WORK REQUIRED ::
Go through the lines below and tally those containing the string "Repeated". Respond with the number only.

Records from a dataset
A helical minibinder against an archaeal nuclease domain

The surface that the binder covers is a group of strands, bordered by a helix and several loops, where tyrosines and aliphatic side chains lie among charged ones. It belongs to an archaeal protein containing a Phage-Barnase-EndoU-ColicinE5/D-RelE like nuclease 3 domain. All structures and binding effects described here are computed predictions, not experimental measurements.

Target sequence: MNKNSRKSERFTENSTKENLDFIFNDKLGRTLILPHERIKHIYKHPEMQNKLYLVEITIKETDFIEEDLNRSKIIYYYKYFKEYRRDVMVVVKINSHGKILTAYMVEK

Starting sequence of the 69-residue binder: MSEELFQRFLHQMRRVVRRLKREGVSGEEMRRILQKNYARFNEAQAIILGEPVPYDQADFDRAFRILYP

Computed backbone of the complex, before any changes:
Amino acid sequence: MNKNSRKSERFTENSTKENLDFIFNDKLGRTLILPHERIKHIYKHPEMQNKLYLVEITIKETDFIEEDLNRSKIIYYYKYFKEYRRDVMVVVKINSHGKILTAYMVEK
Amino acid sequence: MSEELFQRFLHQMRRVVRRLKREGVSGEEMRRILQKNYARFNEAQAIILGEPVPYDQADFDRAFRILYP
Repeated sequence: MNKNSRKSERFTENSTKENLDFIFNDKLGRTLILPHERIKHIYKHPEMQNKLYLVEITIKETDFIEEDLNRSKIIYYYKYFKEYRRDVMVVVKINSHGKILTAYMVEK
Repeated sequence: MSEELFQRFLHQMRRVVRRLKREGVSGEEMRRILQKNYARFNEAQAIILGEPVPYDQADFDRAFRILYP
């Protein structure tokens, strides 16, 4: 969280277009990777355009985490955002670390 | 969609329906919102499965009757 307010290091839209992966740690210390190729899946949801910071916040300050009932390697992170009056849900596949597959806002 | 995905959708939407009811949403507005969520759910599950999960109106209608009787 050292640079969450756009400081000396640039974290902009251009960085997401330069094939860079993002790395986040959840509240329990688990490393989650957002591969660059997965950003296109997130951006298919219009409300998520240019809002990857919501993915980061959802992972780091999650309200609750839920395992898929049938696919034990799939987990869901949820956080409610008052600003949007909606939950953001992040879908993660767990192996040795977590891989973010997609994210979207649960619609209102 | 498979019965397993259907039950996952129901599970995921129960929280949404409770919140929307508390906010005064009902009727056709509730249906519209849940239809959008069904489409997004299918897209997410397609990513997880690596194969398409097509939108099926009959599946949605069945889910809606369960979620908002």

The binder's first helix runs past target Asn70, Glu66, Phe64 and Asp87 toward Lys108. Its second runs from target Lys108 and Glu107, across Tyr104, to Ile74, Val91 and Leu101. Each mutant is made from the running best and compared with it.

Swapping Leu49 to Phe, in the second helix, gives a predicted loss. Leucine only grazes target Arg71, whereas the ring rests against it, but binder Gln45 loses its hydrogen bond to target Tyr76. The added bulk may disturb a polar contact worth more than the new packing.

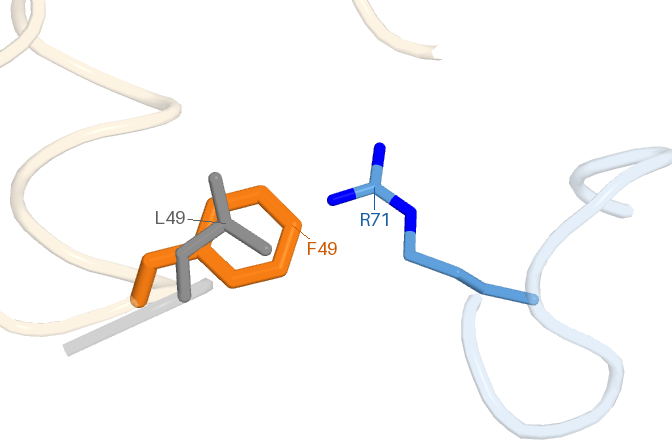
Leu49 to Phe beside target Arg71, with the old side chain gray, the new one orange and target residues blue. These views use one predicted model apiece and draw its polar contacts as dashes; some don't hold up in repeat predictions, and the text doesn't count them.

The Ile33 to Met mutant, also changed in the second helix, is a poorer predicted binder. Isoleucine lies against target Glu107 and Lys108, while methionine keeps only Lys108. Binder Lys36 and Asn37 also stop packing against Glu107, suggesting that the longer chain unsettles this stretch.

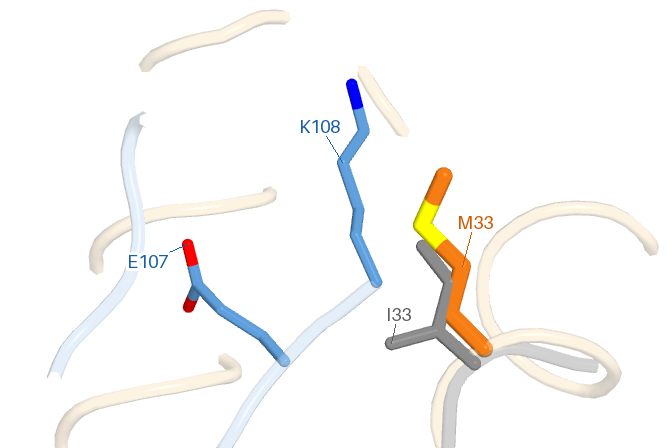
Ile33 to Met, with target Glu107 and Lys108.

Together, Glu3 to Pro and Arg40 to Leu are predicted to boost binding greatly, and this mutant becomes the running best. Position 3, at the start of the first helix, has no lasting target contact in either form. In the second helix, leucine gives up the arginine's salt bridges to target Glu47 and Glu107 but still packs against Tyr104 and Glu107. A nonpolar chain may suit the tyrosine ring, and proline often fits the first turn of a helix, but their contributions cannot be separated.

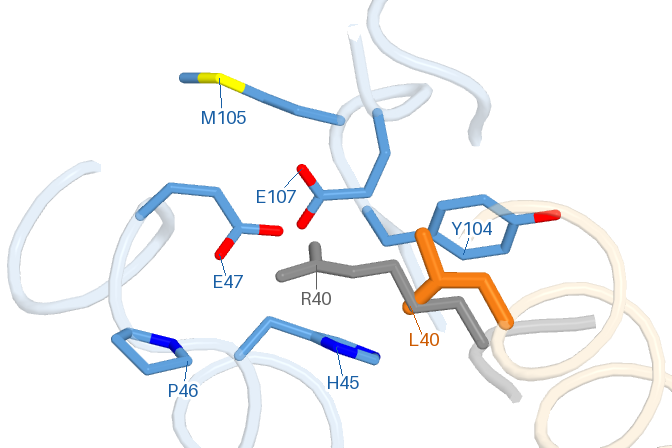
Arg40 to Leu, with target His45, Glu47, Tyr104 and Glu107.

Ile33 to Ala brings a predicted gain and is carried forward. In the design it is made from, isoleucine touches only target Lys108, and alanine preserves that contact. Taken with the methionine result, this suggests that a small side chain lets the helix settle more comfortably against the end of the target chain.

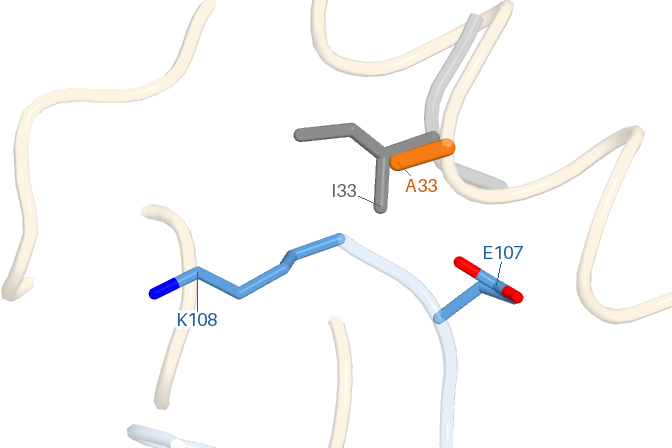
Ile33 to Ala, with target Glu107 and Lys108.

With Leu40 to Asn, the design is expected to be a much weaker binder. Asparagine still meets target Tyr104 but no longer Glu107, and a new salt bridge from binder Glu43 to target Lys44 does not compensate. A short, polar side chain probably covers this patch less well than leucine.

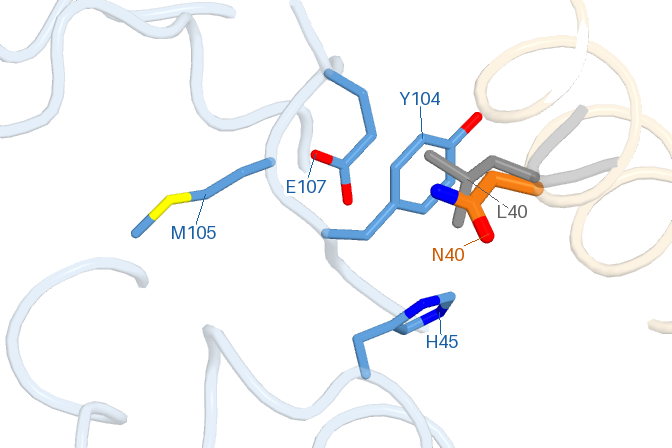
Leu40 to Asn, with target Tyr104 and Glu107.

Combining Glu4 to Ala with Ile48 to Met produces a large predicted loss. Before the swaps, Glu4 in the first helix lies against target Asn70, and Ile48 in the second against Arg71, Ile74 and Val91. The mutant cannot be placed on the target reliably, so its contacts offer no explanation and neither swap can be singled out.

RESULT OF THE EXERCISE ::
2